If you select the square next to the T then the background will change colour.
You can then create a square with the type and background filled in
Creating a swatch is very similar to illustrator, go to the swatch menu then select 'create new swatch'
Grey square next to swatch colour is the global square, these are automatically like this on indesign
Spot colour library available
Creating a colour swatch, you can create a spot colour just select the one you want then it will appear in the swatch library
Creating a new tint swatch
After selecting new tint swatch this appears below, then you just change the tint percentage
This will then appear in the swatch palette with the percentage
Then by double clicking a swatch you can change the colour using the levels. Also if you edit the %100 swatch of the tint created then they will both automatically change for you.
Should always place files that are your own artwork, only open indesign artwork.
Once the pictures have been placed the spot colours automatically transfer over.

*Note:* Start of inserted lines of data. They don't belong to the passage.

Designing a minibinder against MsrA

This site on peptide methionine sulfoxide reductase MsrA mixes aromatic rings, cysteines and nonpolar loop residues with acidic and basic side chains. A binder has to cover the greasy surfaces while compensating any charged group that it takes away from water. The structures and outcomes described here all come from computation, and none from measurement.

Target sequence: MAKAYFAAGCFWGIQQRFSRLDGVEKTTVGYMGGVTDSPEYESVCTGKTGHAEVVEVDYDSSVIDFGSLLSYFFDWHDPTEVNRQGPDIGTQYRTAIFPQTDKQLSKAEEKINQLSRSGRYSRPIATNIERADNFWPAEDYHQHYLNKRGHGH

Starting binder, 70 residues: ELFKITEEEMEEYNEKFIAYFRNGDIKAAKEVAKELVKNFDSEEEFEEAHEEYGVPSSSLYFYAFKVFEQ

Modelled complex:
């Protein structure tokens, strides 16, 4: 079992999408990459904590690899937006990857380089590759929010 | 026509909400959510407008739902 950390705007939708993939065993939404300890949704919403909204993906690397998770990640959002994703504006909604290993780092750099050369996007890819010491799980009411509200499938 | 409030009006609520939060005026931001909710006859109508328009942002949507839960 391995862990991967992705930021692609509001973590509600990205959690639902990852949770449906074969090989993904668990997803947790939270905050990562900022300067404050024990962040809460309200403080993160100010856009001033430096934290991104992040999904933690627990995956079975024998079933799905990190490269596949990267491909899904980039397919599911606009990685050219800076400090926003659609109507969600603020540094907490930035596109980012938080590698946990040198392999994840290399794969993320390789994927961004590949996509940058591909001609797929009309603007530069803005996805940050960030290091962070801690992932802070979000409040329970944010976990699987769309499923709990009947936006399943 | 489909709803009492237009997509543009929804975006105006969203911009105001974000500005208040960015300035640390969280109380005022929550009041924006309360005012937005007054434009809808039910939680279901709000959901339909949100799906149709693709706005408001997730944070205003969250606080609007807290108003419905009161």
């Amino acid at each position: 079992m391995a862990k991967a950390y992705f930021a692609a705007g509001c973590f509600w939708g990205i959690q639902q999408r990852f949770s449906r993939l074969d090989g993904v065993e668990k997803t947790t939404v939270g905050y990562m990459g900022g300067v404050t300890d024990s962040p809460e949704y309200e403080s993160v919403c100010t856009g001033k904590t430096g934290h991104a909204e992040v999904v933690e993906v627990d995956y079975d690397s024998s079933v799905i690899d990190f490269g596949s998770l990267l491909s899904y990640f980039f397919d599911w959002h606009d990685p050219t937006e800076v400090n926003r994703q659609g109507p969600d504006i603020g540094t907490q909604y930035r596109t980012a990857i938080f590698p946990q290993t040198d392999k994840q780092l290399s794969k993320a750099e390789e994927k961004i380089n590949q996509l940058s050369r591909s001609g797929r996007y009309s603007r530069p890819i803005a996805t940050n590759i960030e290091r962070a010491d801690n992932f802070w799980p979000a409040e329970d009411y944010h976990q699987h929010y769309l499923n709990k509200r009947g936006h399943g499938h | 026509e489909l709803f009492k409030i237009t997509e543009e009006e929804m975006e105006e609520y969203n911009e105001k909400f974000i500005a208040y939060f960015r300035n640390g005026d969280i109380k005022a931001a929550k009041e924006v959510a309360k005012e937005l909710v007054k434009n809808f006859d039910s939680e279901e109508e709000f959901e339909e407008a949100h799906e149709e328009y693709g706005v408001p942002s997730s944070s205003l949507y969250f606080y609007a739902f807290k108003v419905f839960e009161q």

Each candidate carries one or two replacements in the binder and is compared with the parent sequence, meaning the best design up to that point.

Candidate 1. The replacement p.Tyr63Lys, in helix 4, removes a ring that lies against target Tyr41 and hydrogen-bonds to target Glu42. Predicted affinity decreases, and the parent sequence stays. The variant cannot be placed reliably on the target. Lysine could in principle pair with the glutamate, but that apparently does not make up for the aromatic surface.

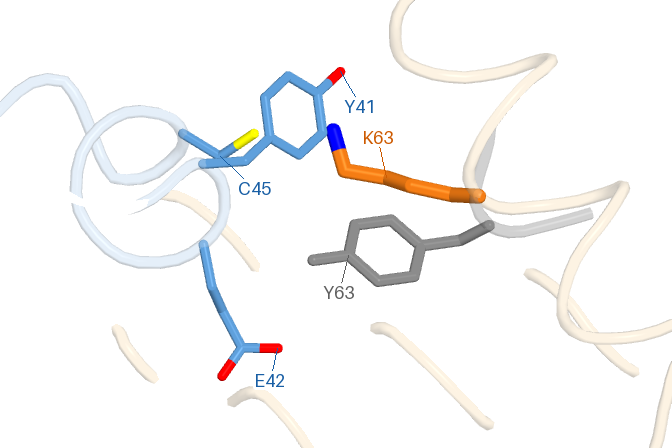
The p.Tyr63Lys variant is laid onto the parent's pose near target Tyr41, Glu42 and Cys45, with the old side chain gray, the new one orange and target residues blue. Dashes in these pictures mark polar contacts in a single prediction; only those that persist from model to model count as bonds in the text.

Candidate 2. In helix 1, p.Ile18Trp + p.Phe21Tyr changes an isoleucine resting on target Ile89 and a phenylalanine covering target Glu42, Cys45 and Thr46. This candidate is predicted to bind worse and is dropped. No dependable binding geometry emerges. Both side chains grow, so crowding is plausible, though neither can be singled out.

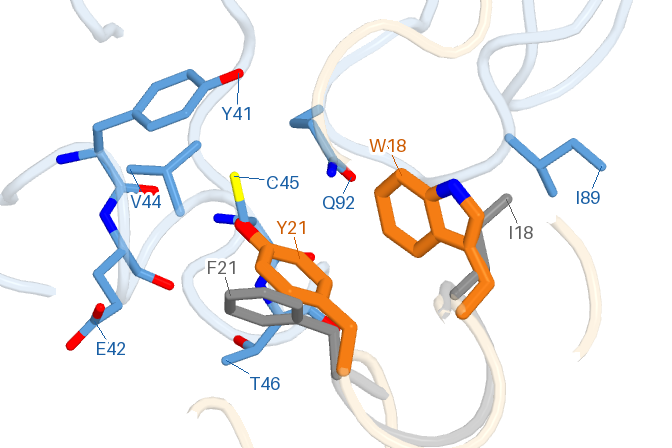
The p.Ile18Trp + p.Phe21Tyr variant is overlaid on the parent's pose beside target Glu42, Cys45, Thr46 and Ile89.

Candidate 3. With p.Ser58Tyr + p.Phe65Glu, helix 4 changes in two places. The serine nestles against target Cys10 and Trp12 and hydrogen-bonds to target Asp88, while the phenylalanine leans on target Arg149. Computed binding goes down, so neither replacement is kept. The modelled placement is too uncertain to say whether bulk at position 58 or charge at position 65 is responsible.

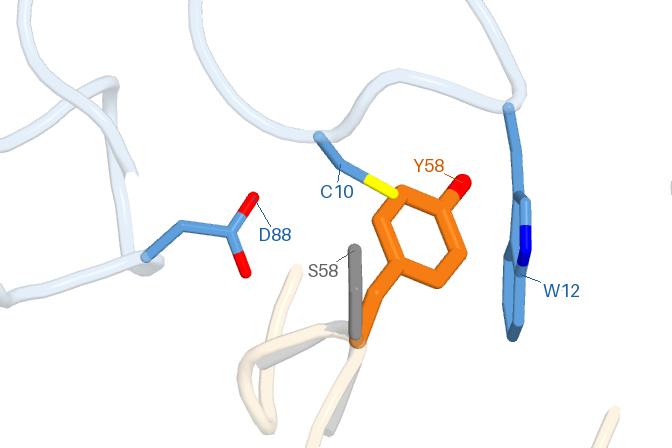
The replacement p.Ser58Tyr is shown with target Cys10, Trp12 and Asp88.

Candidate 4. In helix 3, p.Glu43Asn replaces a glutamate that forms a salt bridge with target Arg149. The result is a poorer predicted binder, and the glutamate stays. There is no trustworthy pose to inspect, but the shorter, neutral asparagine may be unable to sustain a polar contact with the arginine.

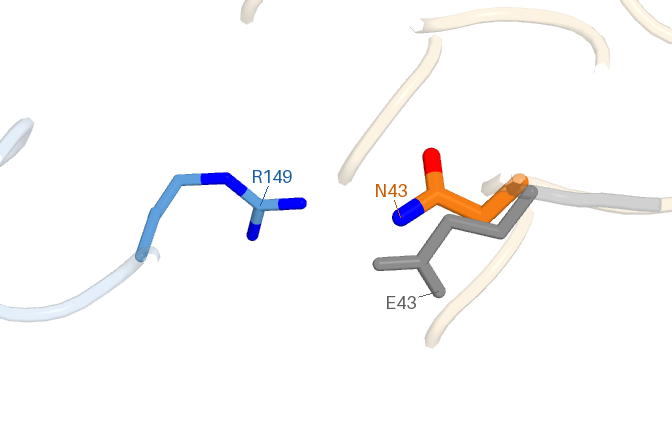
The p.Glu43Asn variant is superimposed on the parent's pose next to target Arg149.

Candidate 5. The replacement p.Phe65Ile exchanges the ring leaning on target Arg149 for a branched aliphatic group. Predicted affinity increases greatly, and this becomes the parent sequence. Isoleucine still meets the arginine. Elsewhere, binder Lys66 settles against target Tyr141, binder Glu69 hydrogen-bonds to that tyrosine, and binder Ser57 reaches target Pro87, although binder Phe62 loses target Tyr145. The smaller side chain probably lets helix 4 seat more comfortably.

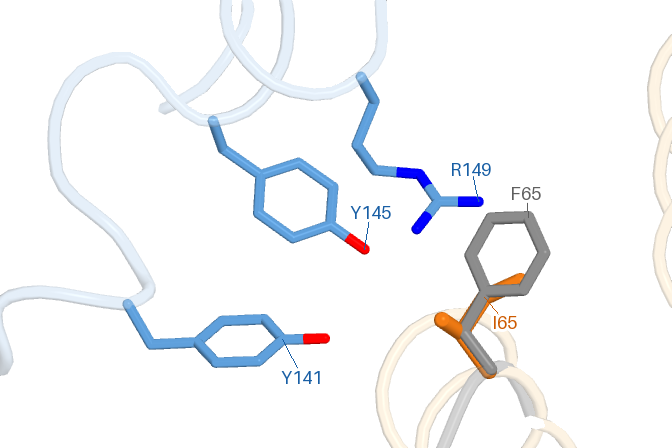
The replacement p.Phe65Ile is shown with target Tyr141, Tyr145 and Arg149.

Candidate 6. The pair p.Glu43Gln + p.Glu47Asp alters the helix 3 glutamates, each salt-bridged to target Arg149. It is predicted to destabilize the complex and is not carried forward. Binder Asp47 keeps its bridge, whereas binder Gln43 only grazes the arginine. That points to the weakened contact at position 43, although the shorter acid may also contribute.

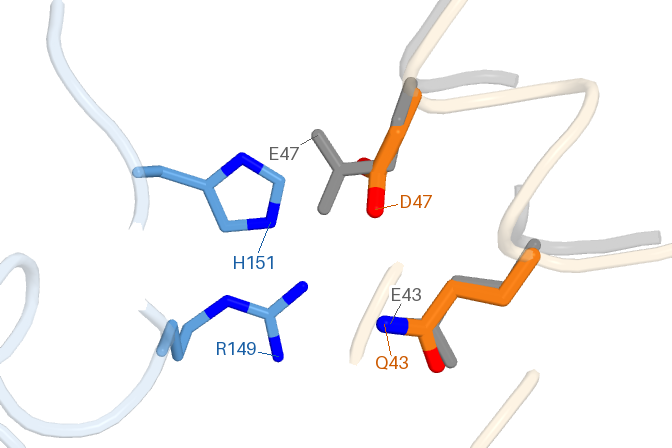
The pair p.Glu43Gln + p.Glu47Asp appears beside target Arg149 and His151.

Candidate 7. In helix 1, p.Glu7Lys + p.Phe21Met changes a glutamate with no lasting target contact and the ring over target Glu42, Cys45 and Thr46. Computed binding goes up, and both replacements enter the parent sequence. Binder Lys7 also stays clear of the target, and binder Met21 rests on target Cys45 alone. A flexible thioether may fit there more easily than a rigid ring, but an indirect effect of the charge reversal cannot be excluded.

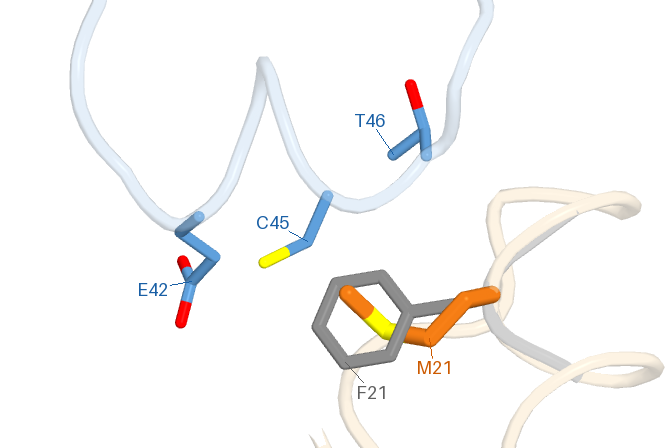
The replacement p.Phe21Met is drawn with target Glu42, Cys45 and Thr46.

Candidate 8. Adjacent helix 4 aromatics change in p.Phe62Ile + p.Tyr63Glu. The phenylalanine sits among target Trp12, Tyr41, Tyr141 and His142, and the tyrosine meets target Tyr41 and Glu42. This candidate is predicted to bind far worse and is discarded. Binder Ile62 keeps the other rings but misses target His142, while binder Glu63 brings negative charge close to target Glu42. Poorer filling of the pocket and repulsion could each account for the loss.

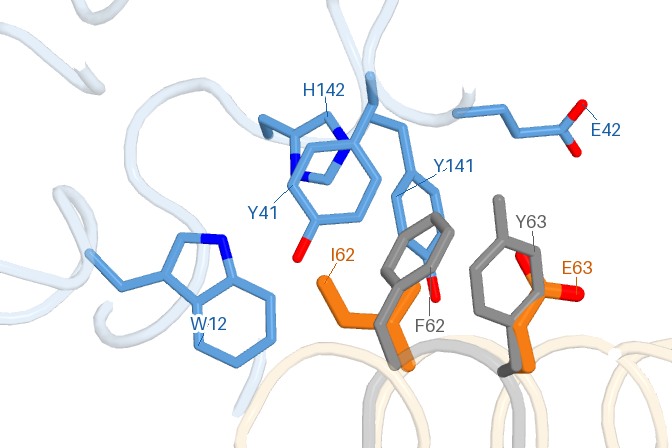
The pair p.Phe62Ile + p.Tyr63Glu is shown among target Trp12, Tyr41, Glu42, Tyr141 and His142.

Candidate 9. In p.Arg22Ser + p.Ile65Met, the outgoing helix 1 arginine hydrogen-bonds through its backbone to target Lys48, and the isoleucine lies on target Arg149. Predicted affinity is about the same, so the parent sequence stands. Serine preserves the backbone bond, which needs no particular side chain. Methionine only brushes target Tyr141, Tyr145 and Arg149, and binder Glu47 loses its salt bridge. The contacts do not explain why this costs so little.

Separations shows all the colours that are in your artwork, shown below
You can the view how everything is made up by turning on and off the small eye symbol next to the swatch
Things to pay attention to when transferring artwork over to indesign
Photoshop
- CMYK - colour mode
- Actual size
- 300 dpi
- What to save it as - Tiff or PSD, if you want an image to have transparency save as a PDF
Illustrator
- CMYK - colour that has been applied
- Save as AI or you can copy and past artwork over
How to get from a indesign layout to print
Should always print on paper bigger than the artwork being printed
Select print then go to separations
Also going on Print - page information is useful to see
Its good practice to delete unused spot colours from the swatch palette
Windows - output - attributes
Overprint preview - the decisions indesign males when creating separations
When selecting a image thats on top of another and you select overprint fill it will layer the images like shown below.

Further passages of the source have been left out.